Monday, 14 March 2011

More lichens

These little studies of lichens show different species of Cladonia;but I'm not exactly sure on the species name.They bear spore producing bodies of brown or scarlet red looking like matchsticks.I found them in the heathland of the Ystwyth river valley in Ceredigion.
The black lichen underneath is the very common dog lichen; Peltigera spp,with lots of different moss species.

These pixie cup lichens pictured above are brilliant;they reminds me of the clangers ?!!
They were drawn in pen (my favourite pen is the Pilot series) and coloured pencils.
Pen is a great way of drawing lichens using a variety of marks, like hatching lines, dots- stippling, or even just little squiggles!
One day I'll paint them better!

Drawing lichens in winter

During the winter months there's not much to draw out there botanically, but lichens make a fascinating subject.

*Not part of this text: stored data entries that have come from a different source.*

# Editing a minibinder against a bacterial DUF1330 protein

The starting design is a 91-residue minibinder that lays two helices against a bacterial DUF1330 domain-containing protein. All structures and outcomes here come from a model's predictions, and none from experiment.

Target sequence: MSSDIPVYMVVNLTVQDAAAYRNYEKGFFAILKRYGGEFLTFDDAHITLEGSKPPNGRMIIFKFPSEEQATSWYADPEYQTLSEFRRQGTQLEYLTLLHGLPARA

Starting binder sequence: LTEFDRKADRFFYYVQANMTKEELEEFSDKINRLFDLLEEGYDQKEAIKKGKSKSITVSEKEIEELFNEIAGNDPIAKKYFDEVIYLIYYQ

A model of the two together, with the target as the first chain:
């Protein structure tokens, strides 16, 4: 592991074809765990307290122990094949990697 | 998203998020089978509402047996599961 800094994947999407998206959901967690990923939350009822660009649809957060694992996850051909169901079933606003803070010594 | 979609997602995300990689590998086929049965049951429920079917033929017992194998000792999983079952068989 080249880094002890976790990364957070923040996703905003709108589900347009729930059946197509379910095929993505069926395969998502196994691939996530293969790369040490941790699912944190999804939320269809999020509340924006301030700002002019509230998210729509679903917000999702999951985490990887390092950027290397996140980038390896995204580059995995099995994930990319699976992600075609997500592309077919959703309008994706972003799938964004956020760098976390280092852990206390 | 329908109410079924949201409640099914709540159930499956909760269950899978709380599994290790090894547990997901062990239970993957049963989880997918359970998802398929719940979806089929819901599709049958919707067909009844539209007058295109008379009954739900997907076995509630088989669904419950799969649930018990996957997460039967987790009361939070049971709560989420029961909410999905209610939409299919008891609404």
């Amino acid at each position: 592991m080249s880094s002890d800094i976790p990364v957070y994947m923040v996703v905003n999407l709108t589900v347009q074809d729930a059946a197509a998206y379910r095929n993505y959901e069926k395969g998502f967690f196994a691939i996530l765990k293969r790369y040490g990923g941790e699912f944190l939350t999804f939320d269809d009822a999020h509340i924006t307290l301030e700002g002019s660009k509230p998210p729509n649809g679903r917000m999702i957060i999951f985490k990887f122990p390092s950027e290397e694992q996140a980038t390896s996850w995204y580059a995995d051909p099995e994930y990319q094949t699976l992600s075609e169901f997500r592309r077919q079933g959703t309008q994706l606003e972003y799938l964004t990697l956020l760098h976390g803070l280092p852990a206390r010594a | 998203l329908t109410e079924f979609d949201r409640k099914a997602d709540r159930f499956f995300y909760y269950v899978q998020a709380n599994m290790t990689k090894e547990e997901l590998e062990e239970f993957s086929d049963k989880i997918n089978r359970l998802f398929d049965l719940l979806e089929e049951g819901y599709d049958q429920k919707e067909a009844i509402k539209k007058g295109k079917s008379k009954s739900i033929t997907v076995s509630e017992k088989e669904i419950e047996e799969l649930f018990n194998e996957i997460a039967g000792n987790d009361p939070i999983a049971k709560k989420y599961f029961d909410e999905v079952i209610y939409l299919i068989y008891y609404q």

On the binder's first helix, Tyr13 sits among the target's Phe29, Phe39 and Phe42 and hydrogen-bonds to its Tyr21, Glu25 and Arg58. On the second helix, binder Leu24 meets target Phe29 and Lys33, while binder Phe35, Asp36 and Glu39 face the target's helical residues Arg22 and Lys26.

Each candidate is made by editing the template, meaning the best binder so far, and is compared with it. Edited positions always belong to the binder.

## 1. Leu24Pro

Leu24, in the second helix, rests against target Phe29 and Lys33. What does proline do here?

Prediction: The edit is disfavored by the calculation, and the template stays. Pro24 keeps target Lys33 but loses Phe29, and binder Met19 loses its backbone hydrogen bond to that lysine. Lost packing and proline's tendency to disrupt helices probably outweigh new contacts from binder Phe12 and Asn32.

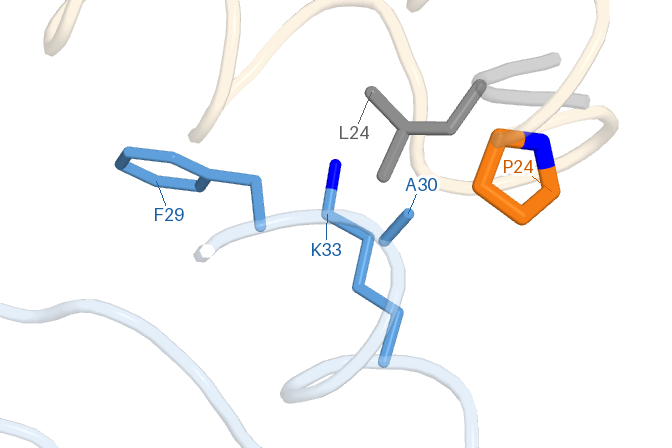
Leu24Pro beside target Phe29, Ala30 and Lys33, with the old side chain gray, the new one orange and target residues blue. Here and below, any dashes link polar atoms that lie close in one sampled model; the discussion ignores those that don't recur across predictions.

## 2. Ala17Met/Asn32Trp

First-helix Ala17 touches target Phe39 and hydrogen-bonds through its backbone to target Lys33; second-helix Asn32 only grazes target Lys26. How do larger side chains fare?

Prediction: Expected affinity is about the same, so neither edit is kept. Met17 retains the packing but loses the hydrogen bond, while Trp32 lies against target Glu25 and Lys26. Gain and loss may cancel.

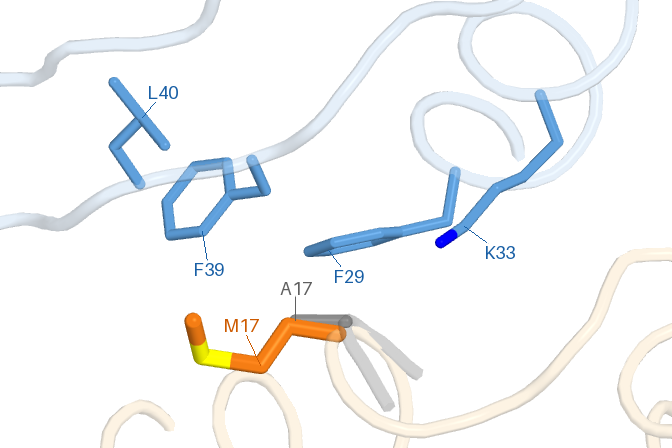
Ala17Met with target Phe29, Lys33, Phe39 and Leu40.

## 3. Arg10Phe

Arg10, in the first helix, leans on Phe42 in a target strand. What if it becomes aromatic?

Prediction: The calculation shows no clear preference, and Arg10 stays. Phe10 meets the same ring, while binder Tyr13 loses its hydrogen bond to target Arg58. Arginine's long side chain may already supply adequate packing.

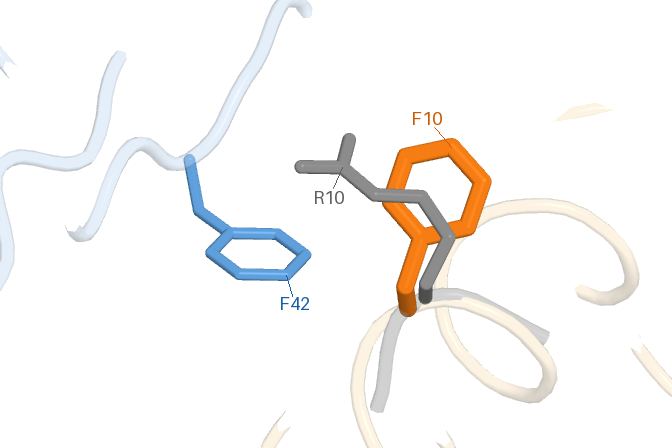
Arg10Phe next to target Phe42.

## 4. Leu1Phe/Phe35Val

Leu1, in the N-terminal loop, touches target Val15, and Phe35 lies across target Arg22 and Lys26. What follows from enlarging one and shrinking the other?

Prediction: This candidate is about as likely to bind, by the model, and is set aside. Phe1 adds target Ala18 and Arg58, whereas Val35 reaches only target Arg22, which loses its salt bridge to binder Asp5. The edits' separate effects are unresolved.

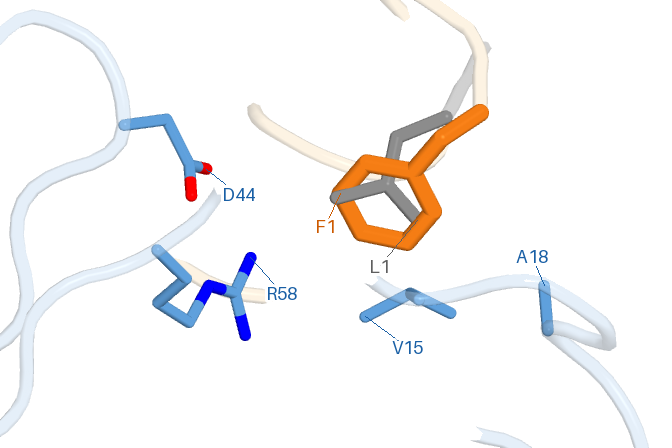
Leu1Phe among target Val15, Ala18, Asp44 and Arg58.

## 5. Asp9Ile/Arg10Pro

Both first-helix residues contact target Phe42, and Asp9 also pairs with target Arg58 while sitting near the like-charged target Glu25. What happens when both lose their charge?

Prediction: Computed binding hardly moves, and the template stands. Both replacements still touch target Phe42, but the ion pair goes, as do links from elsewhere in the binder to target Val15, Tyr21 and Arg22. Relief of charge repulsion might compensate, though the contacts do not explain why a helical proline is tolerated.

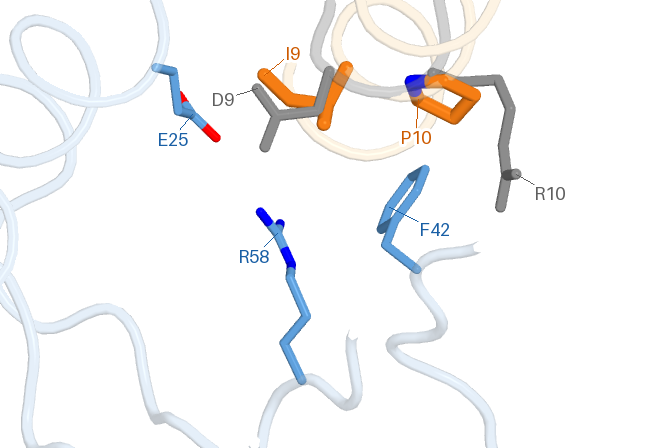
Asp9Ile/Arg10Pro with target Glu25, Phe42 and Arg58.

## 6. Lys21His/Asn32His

You can see them better in the winter woodlands when there's no leaf-cover.  They can be easily found littering the forest floor, blown down from their treetop homes by winter gales.

  A fascinating organism; they are made up of green algae (and sometimes cyanobacteria aswell) living within the body of a fungus in a symbiotic relationship ; the algae provides the food by photosynthesis and the fungi gives protection against the elements.

They have a variety of many different forms and textures, making them very interesting to draw.  Some are large, frilly and bushy, others are fine and dusty and some are so tiny that they occupy a micro world only seen with a hand-lens.

A magnifying glass is needed to get close up on the detail, or even better a x10 hand-lens.
They are good to draw in all medias especially pen and graphite pencil.
I like to use a Pilot, fibre tip pen, with water resistant ink so it's good with watercolour washes too. You can get different size nibs, the smaller the better for me!

Using pen really shows up all the little details on a lichen twig. 

Here I used lots of different marks with the pen - dots, dashes & squiggles.